La révélation du Soi peut parfois survenir brusquement (l’insight) et solutionner quasi miraculeusement des problèmes existentiels. Un grand effort, une puissante émotion esthétique, un deuil, la confrontation inopinée à un événement majeur, peuvent aussi nous révéler qui nous sommes. On découvre alors la Vérité d’une part de soi même. Mieux se connaître peut aider à vivre, à faire les bons choix, à trouver la sérénité.

Les combattants Ukrainiens savent qui ils sont et pourquoi ils se battent. Tout leur être s’exprime dans leurs actions, leurs tensions, leur courage. Leur Soi profond ressurgit et les guide. Ils défendent un territoire, un pays, une culture, leur liberté, leur identité… On ignore ce que pensent les combattants Russes. Nous sommes ici dans le vieux stéréotype des envahisseurs-agresseurs contre le peuple envahi-agressé. Il y a fort à parier que les cheminements de pensées de ces soldats doivent ressembler aux nombreux exemples de notre histoire. Mais dans les deux camps c’est : « Gott mit uns ! ». Albert Ier, le roi des Belges disait aussi :  » Un pays qui se défend s’impose au respect de tous. Ce pays ne périt pas. Dieu sera avec nous dans cette juste cause.

Plus simplement, dans notre quotidienneté, chercher à se connaître et à vivre selon ce que nous sommes, peut nous aider à être en paix avec nous-mêmes, à nous amender, à aimer autrui et à partager. Bien se connaître est aussi une porte ouverte vers l’altérité l’échange.

Mais peut-on arriver à vraiment se connaître ? Car dans cette quête nous sommes à la fois l’observateur et le sujet, qui peut de plus, être fuyant et changeant. Il ne faut pas aussi confondre atteindre le calme, la sérénité et la sagesse (grâce à la méditation, l’expérience, la modestie et l’introspection), avec la profonde conscience de Soi même, de notre relation au monde, à la nature, aux autres humains et du continuum ancestral d’où nous venons.

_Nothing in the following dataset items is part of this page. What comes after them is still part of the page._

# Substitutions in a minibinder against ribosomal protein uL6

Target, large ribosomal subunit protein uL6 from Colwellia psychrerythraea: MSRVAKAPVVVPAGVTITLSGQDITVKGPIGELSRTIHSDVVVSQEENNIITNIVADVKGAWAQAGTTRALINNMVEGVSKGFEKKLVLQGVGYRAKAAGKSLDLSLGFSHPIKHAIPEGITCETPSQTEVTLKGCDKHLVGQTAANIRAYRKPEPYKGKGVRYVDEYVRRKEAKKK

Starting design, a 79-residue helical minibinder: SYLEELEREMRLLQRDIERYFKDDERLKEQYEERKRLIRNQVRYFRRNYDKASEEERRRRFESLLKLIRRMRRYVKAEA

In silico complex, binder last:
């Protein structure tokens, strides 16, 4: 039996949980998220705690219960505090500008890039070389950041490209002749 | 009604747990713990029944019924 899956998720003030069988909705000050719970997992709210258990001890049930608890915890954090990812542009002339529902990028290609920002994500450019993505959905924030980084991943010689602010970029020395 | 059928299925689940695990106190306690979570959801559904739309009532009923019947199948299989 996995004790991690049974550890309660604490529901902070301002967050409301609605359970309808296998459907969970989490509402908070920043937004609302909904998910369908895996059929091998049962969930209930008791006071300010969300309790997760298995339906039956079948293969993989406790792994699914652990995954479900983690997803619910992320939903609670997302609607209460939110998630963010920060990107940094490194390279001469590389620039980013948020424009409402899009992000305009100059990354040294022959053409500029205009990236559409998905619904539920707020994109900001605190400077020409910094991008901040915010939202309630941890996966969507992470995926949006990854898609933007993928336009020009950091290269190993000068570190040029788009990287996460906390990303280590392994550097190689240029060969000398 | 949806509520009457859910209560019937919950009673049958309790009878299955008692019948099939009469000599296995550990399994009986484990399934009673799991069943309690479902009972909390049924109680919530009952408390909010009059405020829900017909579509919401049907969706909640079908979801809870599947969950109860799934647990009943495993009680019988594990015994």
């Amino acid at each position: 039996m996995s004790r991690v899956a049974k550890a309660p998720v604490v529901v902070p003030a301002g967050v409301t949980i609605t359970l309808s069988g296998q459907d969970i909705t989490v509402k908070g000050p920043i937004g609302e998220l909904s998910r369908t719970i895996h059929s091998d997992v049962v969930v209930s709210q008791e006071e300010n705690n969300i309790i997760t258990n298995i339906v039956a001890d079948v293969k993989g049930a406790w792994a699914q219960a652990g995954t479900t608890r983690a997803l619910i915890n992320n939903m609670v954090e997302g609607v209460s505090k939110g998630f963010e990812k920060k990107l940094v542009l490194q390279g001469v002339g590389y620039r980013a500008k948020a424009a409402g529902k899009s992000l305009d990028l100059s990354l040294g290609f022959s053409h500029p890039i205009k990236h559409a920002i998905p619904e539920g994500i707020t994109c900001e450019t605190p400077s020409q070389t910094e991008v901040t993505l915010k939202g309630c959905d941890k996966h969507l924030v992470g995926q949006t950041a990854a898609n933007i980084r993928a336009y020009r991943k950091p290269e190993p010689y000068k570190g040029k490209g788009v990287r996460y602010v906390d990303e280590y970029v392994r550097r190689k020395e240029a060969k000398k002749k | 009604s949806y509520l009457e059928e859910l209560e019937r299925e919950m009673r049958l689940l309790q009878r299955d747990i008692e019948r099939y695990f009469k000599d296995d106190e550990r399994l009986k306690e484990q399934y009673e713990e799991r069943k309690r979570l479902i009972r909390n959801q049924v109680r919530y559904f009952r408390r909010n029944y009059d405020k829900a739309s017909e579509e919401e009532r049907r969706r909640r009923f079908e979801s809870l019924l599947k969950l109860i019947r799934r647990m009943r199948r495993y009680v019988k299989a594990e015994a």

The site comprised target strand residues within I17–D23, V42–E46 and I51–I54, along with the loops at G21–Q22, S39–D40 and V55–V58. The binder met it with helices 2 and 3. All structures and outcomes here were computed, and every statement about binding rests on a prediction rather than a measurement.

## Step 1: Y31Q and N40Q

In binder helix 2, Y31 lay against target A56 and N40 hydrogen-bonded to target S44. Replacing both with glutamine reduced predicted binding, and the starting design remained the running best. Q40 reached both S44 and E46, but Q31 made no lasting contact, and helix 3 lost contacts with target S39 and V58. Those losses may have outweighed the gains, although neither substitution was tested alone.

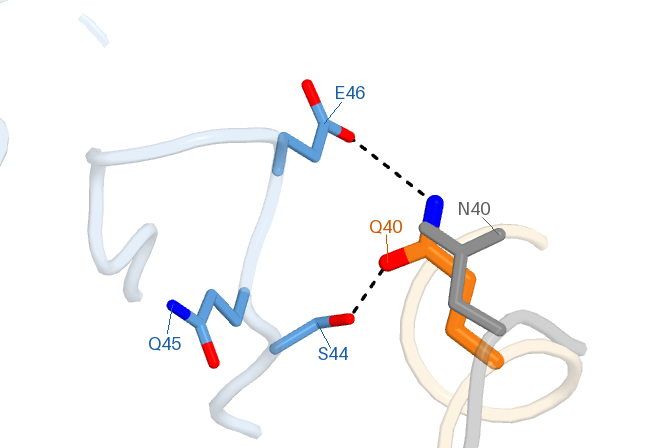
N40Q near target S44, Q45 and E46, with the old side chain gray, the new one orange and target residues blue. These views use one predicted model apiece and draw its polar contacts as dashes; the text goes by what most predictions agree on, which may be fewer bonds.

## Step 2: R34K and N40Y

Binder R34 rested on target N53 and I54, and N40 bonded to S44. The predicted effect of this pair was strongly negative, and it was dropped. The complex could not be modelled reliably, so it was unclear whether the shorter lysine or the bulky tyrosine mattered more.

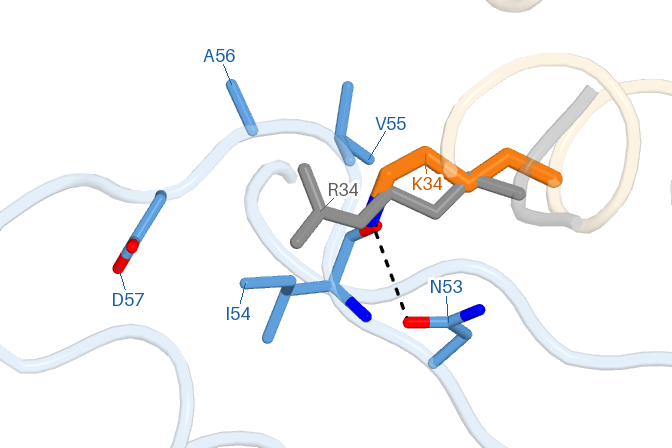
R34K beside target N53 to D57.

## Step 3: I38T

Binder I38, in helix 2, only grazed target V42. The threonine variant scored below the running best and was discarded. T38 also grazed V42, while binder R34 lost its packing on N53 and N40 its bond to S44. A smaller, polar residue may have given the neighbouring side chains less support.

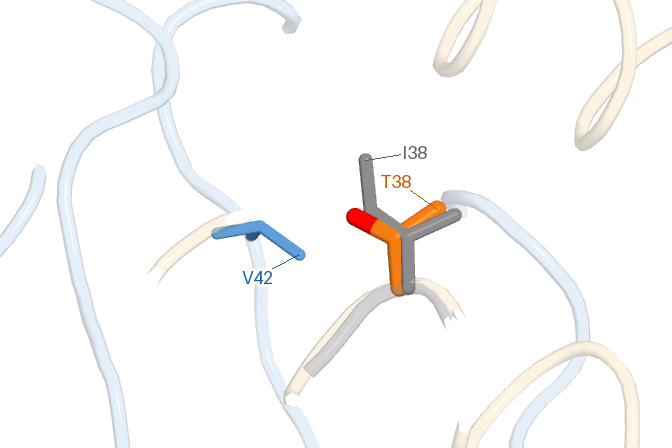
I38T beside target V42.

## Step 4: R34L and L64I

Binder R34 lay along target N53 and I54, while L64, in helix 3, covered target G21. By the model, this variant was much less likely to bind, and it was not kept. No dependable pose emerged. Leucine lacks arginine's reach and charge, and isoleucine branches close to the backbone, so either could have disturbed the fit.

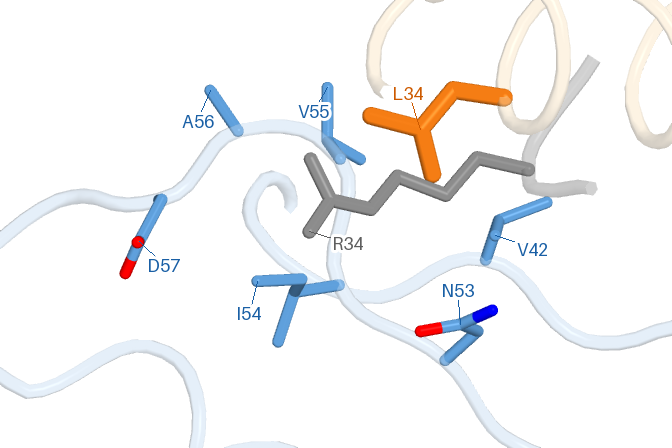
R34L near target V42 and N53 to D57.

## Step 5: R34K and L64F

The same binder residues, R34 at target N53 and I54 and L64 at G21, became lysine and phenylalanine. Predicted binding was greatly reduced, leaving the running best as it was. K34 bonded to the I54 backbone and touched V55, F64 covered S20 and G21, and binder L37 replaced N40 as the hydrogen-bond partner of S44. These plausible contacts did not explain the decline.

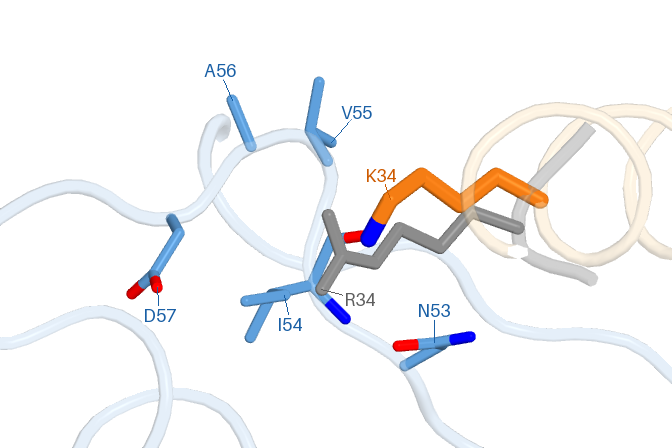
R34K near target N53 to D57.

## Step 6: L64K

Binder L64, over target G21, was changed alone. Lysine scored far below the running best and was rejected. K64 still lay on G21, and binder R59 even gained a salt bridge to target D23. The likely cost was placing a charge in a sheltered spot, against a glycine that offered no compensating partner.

On touche ici à la notion de «  l’Être », chère à Parménide, Platon, Aristote et Heidegger, pour la version transcendantale et à Hegel pour la version dialectique :

  • Dans la version métaphysique, l’Être recouvre «  l’étant »  (les choses, le concret) et l’Être ontologique, concept venu de « l’au-delà ». L’Etant ne serait alors que le support de l’Être conceptuel, « extra-substantiel ». L’Être se manifeste à travers l’Etant.
  • Pour Hegel le « dialectique », les concepts de vie et de mort sont les clés du processus de la « conscience de soi ». L’esprit se connaît dès qu’il a conscience de lui. Les choses n’existent  que dans la mesure où elles sont adéquates à leurs concepts. L’être atteint la signification de la vérité quand l’idée est l’unité du concept et de la réalité. L’être existe en tant qu’unité entre le concept et l’objectivité des choses. Ici la relation est subtile, modulée, il y a un va et vient entre l’Étant et l’Être. Dans cette optique, l’Étant n’est donc plus un simple support dans lequel se glisse l’Être. Le va et vient entre eux coulisse à travers le concept et l’idée, et l’Être est comme un chef d’orchestre, l’Étant est l’orchestre avec toutes les catégories de musiciens et d’instruments, qui jouent la musique de la Vérité et de la Vie, dont la partition est évolutive. Cette partition est le code génétique fruit de l’évolution depuis la nuit des temps.

« J’ai eu peur pour Moi, cette chose en Soi était horrible et je l’ai ressentie jusqu’au plus profond de mon Être ».

Avec le Moi, le Soi et l’Être, nous cheminons vers notre Vérité, par divers chemins et moyens, parmi lesquels, le ressenti, l’intuition, l’introspection, le vécu, la révélation, la conception et l’interaction, qui nous éloignent du rationnel, du méthodique et du scientifique.